Acute pancreatitis typically presents as an acute abdomen requiring emergency admission to the hospital.

  • patients complain of sudden onset severe constant upper abdominal pain
    • pain is usually focused in the left upper quadrant, periumbilical region, and/or epigastrium
    • pain may radiate to the back (lower thoracic area),
  • associated nausea and vomiting is seen in majority of cases
  • once a chemical peritonitis is established, pain is felt throughout the abdomen and may be referred to the shoulder tip with involvement of the diaphragmatic peritoneum
  • acute pancreatitis may be painless in some cases
  • in addition to pain, patients may complain of indigestion, abdominal fullness/distension, clay-coloured stools, decreased urine output, and frequent hiccups (1,2).

Early in the attack the patient may move around trying to find a comfortable position, obtaining relief by sitting forwards - the so-called "pancreatic position." Once generalised peritonitis supervenes, however, the patient remains still.

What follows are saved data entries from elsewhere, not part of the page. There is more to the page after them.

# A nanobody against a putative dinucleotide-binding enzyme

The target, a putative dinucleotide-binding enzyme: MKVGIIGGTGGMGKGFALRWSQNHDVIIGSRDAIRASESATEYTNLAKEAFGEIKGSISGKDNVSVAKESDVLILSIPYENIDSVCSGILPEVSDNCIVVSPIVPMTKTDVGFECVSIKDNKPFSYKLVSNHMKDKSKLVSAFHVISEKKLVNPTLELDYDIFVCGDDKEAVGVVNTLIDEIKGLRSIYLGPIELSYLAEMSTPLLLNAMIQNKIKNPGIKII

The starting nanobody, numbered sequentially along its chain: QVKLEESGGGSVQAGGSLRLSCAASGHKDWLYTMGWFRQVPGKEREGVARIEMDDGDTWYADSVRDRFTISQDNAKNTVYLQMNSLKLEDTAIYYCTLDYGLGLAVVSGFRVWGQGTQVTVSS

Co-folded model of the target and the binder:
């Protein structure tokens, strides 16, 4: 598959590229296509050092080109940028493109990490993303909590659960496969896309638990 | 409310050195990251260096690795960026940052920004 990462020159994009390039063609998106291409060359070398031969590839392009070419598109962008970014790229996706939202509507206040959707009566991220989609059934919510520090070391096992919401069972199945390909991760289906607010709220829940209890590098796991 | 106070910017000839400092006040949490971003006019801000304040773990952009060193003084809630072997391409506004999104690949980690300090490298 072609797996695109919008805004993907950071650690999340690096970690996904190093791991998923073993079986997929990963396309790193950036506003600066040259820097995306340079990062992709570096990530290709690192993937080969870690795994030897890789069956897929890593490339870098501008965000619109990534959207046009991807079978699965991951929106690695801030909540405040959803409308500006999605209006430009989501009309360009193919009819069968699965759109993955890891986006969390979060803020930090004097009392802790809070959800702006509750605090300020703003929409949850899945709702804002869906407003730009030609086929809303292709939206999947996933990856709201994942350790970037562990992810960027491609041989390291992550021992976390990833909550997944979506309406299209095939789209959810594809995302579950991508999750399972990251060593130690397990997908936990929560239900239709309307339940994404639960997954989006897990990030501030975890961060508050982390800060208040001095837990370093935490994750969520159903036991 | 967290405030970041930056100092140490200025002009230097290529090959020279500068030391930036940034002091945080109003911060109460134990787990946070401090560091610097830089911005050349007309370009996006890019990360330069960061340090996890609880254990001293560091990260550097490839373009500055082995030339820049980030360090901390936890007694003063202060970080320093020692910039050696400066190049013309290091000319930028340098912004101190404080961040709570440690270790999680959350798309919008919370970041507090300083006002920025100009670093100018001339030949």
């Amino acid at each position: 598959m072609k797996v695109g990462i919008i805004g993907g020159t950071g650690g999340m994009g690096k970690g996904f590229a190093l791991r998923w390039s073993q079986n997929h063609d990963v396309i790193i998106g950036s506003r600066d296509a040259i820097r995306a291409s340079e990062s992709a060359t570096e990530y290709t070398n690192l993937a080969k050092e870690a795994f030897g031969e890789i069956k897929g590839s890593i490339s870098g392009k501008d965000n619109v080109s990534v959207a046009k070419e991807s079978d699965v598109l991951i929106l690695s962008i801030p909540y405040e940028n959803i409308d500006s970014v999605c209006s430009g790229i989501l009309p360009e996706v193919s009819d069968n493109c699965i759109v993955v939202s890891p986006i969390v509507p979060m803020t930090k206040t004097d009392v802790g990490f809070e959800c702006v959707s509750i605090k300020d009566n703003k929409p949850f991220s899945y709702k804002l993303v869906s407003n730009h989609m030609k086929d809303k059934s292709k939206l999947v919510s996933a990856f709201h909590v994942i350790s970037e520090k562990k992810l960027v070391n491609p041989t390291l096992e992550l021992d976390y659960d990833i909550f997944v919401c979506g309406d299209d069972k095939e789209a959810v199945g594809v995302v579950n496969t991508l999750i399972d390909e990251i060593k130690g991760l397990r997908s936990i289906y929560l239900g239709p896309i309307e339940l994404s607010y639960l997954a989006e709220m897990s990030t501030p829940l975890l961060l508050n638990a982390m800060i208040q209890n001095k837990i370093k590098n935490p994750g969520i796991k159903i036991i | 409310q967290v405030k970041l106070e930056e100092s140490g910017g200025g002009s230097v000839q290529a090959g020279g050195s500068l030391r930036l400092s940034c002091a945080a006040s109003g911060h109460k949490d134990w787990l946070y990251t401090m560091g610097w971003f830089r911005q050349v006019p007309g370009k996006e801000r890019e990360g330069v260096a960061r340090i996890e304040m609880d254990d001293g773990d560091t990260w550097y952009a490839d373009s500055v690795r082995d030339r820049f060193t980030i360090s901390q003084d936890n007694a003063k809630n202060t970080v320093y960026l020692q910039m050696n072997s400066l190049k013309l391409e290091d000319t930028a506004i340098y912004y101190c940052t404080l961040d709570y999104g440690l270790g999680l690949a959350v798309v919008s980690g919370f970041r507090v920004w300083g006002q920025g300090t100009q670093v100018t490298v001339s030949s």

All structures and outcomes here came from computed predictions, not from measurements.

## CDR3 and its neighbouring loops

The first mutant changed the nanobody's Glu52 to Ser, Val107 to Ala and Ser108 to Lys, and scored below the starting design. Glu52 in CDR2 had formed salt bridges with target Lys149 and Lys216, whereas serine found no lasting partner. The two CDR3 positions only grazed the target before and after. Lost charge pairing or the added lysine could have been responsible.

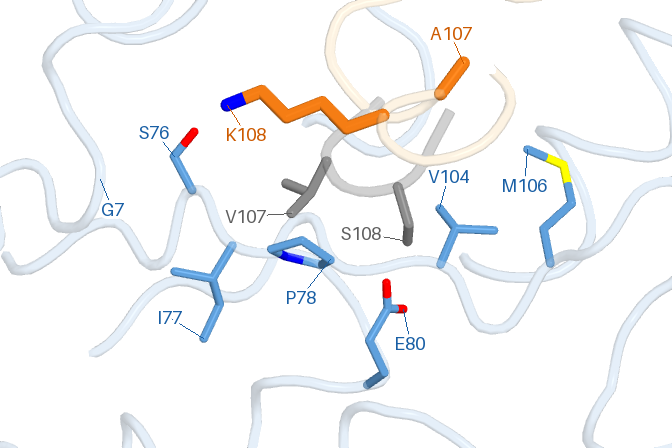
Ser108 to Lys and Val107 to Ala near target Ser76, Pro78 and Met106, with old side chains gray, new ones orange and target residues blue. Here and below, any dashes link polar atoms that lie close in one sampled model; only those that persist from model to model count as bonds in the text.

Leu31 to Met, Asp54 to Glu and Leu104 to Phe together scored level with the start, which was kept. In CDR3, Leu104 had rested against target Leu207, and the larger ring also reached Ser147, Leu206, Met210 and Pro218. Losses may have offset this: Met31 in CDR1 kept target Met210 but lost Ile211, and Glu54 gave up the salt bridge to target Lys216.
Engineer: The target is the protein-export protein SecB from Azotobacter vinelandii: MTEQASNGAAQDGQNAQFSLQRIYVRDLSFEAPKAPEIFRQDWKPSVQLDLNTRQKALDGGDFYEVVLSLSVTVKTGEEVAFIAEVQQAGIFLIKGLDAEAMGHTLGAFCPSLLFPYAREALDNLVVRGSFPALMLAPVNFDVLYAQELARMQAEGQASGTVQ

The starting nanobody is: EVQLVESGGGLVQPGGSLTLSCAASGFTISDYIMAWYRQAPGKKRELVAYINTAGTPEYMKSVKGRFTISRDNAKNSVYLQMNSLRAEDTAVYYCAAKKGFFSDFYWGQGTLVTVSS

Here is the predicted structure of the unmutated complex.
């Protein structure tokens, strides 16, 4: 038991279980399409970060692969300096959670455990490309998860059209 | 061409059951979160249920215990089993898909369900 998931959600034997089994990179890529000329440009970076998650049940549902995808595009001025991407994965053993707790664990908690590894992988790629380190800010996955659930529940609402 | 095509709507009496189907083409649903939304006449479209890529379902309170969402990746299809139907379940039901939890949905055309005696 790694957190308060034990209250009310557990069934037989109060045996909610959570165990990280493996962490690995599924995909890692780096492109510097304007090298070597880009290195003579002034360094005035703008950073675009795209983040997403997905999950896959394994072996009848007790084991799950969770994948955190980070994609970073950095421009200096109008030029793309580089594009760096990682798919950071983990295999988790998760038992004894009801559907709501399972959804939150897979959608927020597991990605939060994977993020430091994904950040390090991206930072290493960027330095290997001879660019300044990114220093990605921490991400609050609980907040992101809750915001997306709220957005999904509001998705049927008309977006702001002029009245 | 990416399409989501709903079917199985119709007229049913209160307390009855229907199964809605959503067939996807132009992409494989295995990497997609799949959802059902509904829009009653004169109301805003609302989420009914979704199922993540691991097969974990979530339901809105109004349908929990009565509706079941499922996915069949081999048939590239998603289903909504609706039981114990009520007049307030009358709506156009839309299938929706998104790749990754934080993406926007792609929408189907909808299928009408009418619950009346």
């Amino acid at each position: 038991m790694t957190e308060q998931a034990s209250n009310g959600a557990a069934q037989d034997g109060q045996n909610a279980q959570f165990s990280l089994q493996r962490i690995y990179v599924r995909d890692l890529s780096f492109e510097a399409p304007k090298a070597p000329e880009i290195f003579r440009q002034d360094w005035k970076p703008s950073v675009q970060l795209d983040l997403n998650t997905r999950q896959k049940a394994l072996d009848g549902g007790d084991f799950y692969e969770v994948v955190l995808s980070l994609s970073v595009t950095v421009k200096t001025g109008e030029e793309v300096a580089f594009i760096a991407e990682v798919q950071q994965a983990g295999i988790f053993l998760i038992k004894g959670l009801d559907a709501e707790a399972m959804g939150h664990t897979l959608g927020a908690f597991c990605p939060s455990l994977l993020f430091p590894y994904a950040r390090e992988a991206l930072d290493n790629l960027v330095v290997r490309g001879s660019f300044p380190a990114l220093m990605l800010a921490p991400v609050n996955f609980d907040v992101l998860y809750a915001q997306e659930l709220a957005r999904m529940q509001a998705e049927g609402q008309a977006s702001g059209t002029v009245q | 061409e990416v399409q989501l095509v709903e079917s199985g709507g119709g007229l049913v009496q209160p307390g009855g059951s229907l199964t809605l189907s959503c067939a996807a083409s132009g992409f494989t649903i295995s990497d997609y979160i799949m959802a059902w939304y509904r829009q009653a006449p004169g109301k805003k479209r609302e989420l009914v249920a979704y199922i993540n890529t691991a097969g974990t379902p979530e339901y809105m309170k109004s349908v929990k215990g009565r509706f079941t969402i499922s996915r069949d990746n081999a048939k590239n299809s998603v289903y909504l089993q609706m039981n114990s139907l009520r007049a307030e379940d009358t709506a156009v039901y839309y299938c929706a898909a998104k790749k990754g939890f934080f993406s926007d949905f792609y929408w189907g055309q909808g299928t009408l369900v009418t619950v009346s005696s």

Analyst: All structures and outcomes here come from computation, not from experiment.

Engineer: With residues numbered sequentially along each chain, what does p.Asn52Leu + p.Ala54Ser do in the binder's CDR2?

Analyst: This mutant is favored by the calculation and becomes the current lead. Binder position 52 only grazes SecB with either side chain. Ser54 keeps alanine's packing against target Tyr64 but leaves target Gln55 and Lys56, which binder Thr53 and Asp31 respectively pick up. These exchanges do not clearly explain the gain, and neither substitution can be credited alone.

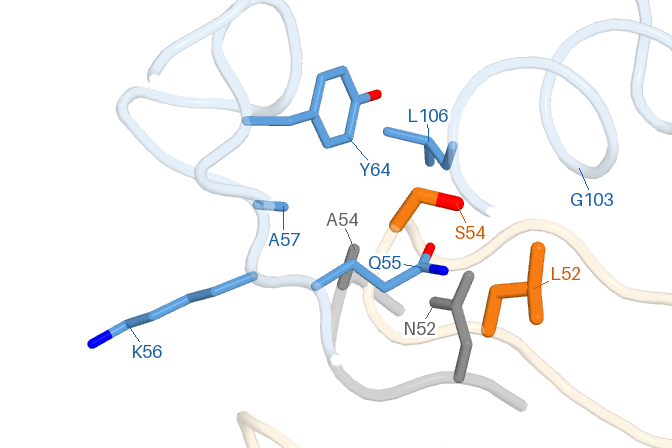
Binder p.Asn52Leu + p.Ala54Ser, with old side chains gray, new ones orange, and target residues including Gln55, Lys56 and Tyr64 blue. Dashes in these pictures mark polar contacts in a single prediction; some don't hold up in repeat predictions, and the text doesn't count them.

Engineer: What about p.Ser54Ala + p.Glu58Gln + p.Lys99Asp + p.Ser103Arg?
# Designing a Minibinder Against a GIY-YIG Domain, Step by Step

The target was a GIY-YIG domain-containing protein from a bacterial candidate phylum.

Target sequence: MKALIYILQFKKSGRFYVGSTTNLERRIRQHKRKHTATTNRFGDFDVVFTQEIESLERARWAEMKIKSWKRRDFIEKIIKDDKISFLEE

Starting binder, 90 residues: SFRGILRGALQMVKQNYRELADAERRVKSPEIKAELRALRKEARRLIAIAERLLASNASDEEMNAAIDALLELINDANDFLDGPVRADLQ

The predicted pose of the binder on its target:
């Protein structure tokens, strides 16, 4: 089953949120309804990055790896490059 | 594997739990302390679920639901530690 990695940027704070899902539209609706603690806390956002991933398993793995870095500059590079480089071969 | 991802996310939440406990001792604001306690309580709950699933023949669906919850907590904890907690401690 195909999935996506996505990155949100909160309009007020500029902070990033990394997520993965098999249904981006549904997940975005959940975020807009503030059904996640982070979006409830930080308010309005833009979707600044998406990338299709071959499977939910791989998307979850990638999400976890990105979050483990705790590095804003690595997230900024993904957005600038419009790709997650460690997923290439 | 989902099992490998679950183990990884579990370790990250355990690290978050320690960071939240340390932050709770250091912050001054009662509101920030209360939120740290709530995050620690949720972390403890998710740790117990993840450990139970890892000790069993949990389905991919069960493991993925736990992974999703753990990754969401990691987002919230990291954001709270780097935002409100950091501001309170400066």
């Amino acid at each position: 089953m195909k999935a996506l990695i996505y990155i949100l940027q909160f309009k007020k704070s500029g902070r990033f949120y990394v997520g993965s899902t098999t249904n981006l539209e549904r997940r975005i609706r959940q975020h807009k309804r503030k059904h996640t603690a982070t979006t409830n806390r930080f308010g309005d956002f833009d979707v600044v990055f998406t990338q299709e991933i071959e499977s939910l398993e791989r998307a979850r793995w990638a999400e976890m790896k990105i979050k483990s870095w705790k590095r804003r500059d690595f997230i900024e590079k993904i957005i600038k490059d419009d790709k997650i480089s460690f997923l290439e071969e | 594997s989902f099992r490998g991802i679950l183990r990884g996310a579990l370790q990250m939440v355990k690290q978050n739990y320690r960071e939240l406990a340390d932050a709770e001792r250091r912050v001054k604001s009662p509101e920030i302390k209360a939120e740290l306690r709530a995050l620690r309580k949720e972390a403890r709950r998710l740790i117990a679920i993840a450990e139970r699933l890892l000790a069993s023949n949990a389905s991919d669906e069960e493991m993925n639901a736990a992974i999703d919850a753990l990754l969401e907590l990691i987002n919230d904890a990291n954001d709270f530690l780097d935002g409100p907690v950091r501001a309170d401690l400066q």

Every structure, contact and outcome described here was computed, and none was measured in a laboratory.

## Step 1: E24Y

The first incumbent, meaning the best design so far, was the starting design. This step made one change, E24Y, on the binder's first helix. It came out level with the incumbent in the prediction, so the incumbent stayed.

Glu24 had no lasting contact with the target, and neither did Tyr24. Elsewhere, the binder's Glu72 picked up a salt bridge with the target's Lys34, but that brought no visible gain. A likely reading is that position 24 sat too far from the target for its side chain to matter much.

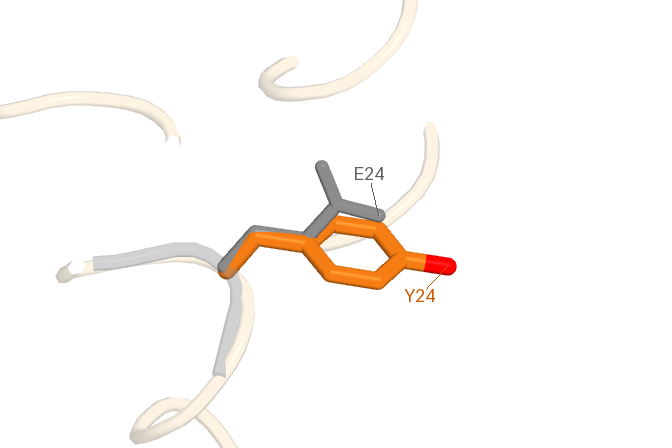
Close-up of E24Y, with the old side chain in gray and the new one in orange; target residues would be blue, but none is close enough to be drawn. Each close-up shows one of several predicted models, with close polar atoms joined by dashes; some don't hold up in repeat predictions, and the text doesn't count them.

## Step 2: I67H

Examination of the patient may reveal:

  • fever, hypotension, tachycardia, tachypnea, or diaphoresis
  • epigastric tenderness, with guarding on abdominal examination
  • decreased bowel sounds
  • jaundice - suggests choledochal obstruction from gallstone pancreatitis
  • Gray-Turner’s sign - ecchymosis of the flank and Cullen sign - ecchymoses in the periumbilical region

Other features are dependent upon the severity of the attack and the development of complications. Abdominal wall discolouration is almost pathognomonic and carries a mortality risk of about 40%.